Aku pun pamit sebentar untuk mengambilkan buku yang ia minta dan kurang dari 5 menit aku kembali menemuinya.
"Bu, ini bukunya." Kusodorkan sebuah buku berisi kumpulan resep-resep masakan.
"Apa saya minta dibawakan buku?"
Aku terdiam, demensia ini ternyata memang sudah benar-benar mempengaruhi daya ingat bu Nani. Tak kehabisan akal, kucoba menawarkan pilihan lain, mengajaknya bercerita. Kutanyakan apa makanan yang ia suka, nama-nama artis lawas yang mungkin pernah jadi idolanya dan banyak hal lainnya. Aku berusaha tak menyinggung perihal keluarganya. Ternyata, bu Nani lebih suka dengan aktivitas ini. Dari bibirnya mengalir deras sejumlah cerita tentang hal-hal yang kutanyakan. Dan yang semakin membuatku senang adalah di sela ceritanya, bu Nani sempat terkekeh menceritakan itu semua.

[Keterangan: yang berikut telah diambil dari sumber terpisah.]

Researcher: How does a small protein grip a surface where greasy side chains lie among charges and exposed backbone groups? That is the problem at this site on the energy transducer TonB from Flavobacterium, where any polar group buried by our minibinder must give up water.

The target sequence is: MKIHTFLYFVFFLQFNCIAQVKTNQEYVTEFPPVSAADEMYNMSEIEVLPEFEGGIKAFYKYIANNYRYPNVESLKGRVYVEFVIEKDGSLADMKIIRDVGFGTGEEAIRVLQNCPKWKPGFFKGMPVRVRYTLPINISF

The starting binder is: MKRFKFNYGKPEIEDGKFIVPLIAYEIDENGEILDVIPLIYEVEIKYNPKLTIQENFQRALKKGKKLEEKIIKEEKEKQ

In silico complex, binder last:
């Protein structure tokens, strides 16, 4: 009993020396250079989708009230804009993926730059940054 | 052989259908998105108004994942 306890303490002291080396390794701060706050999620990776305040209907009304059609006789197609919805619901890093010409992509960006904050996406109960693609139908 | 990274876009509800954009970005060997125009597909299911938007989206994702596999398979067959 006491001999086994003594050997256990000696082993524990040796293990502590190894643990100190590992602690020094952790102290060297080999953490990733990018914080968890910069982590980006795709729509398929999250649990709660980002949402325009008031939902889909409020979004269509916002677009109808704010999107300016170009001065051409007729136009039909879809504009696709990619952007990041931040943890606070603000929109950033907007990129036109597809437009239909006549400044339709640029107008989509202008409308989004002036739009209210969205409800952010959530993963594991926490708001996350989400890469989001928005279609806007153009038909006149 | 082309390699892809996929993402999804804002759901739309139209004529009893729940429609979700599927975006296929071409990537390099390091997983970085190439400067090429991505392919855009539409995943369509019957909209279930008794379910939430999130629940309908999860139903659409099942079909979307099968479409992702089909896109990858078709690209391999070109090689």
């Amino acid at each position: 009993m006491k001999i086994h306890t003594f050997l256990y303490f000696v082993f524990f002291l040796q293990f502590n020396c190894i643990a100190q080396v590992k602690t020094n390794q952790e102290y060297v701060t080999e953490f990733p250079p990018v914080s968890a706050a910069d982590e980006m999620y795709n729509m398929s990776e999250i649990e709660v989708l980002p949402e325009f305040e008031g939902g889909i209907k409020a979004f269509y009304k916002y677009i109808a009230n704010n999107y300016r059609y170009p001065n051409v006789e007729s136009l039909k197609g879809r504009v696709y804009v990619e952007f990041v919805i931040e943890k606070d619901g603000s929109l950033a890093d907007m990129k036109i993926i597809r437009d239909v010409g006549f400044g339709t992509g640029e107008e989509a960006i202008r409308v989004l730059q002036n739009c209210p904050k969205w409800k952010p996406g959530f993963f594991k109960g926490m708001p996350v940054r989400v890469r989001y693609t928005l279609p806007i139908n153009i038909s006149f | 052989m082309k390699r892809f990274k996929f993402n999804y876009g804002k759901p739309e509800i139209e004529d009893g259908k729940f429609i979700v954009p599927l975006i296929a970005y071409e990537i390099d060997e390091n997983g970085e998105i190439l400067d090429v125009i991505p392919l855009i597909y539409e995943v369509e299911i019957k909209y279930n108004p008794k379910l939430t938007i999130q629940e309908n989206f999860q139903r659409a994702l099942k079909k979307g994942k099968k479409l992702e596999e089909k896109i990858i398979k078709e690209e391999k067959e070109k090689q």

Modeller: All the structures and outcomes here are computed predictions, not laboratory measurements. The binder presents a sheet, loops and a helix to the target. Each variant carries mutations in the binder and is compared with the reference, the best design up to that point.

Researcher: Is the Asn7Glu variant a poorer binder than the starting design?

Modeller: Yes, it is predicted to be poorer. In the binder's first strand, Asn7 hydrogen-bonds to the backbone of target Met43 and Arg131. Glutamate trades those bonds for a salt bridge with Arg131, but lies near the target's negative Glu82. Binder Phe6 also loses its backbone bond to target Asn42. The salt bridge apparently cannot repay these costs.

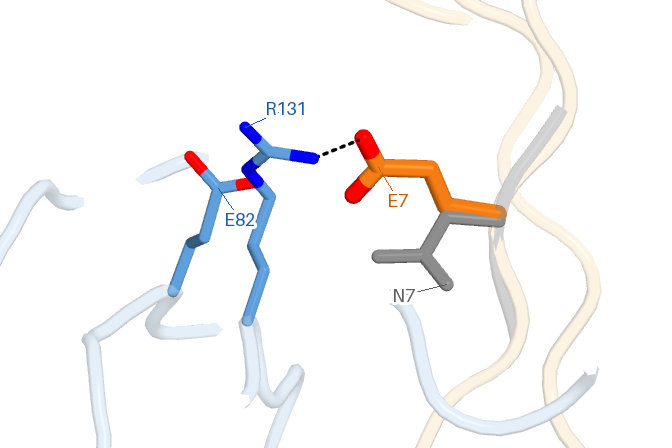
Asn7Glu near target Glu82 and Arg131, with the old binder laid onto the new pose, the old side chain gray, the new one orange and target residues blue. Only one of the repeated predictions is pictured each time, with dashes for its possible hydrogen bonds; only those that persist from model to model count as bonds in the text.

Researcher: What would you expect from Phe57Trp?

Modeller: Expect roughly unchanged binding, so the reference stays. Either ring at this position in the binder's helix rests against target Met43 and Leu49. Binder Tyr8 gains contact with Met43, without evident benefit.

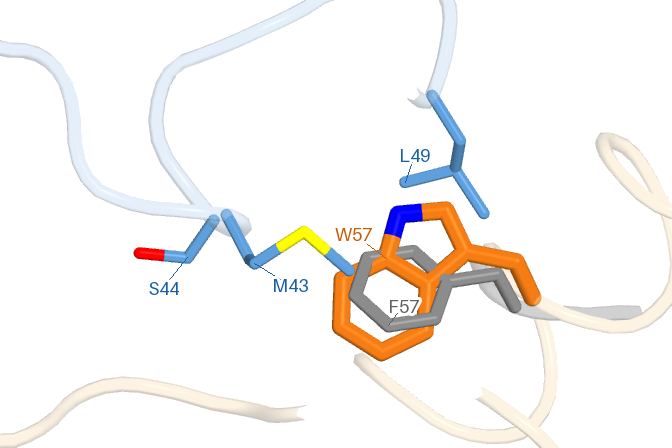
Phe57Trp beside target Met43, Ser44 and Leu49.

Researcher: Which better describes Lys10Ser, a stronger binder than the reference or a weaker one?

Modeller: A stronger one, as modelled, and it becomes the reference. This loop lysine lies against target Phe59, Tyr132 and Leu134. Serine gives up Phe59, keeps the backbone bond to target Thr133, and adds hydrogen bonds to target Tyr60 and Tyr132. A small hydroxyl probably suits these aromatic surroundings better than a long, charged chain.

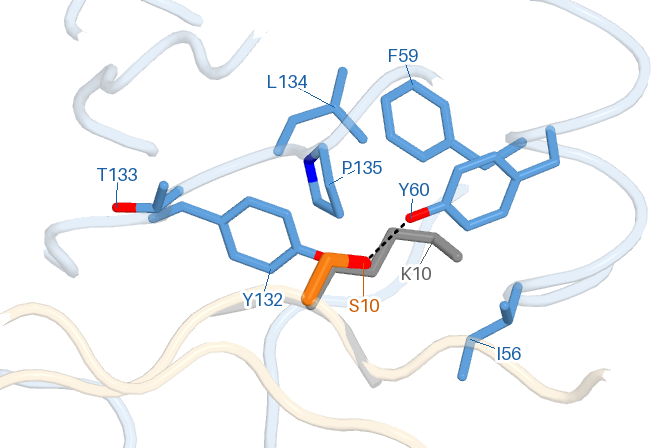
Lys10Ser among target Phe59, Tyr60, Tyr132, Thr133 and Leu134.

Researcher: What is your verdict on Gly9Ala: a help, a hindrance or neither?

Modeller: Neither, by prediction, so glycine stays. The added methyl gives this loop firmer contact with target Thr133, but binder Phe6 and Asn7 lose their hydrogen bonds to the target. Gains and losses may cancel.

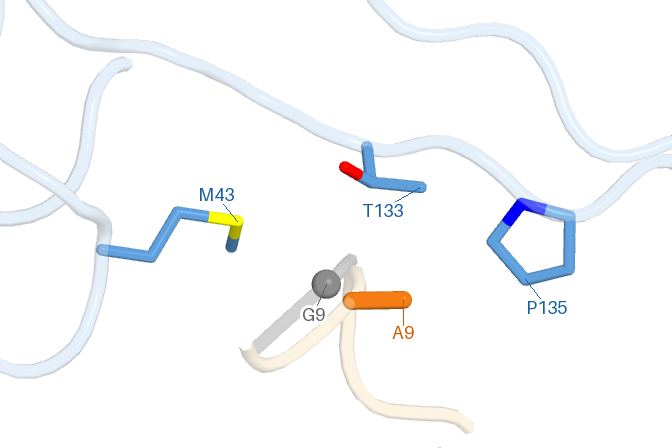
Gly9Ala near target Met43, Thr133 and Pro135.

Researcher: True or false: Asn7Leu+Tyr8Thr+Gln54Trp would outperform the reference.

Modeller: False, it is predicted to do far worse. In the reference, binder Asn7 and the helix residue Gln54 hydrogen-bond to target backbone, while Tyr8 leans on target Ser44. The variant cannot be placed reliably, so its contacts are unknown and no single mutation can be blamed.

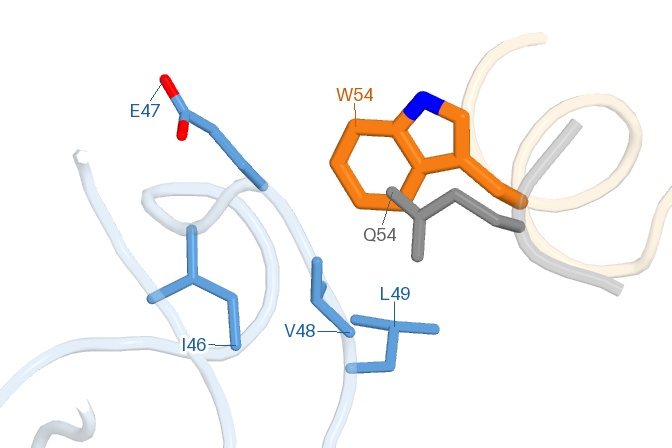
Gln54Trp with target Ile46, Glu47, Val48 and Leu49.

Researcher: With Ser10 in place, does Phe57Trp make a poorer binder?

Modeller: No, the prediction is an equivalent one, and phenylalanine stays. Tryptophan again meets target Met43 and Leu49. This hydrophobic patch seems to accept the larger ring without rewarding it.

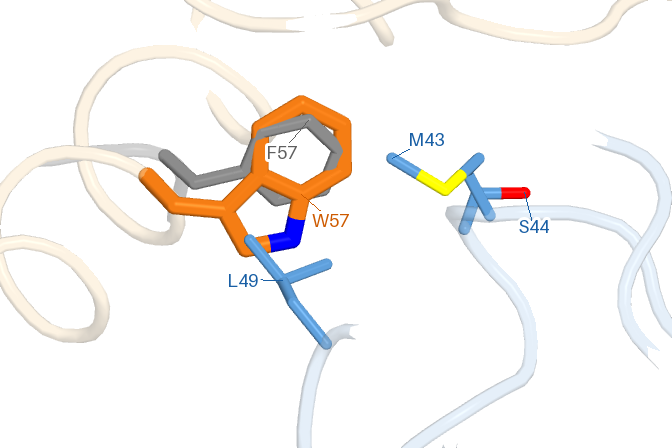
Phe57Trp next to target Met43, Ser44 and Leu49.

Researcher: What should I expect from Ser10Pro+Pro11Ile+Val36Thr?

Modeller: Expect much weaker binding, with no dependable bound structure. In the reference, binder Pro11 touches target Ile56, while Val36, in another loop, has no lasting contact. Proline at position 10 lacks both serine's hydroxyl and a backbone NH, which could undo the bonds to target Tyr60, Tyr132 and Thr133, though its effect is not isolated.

Dari caranya bertutur, sepertinya bu Nani bukan orang sembarangan. Kalimat demi kalimat tersusun dengan sangat baik. Bu Nani bisa membuat orang yang diajaknya bicara merasa nyaman mendengarkannya.
*
Waktu berlalu begitu cepat, genap satu tahun aku menjadi pendamping di panti ini. Aku senang saat para lansia mengingat nama dan memanggilku kala mereka butuh bantuan.
Walau begitu, di antara puluhan lansia, hanya Bu Nani yang masih sulit mengingat namaku. Tak hanya aku, seorang Galuh pun yang setiap hari merawatnya kerap terlupa namanya.
Setiap hari jadwal istirahat para pendamping harus bergantian. Siang itu, aku mendapat kesempatan makan bersama Galuh dan tugas kami sementara digantikan oleh pendamping yang lain. Selama kami menikmati makan siang, mata Galuh tak lepas dari sosok Bu Nani yang tengah berbincang dengan lansia lain di taman yang berseberangan dengan ruang makan.
"Luh, dari gaya bicaranya, sepertinya bu Nani itu dulu wanita karier, ya?"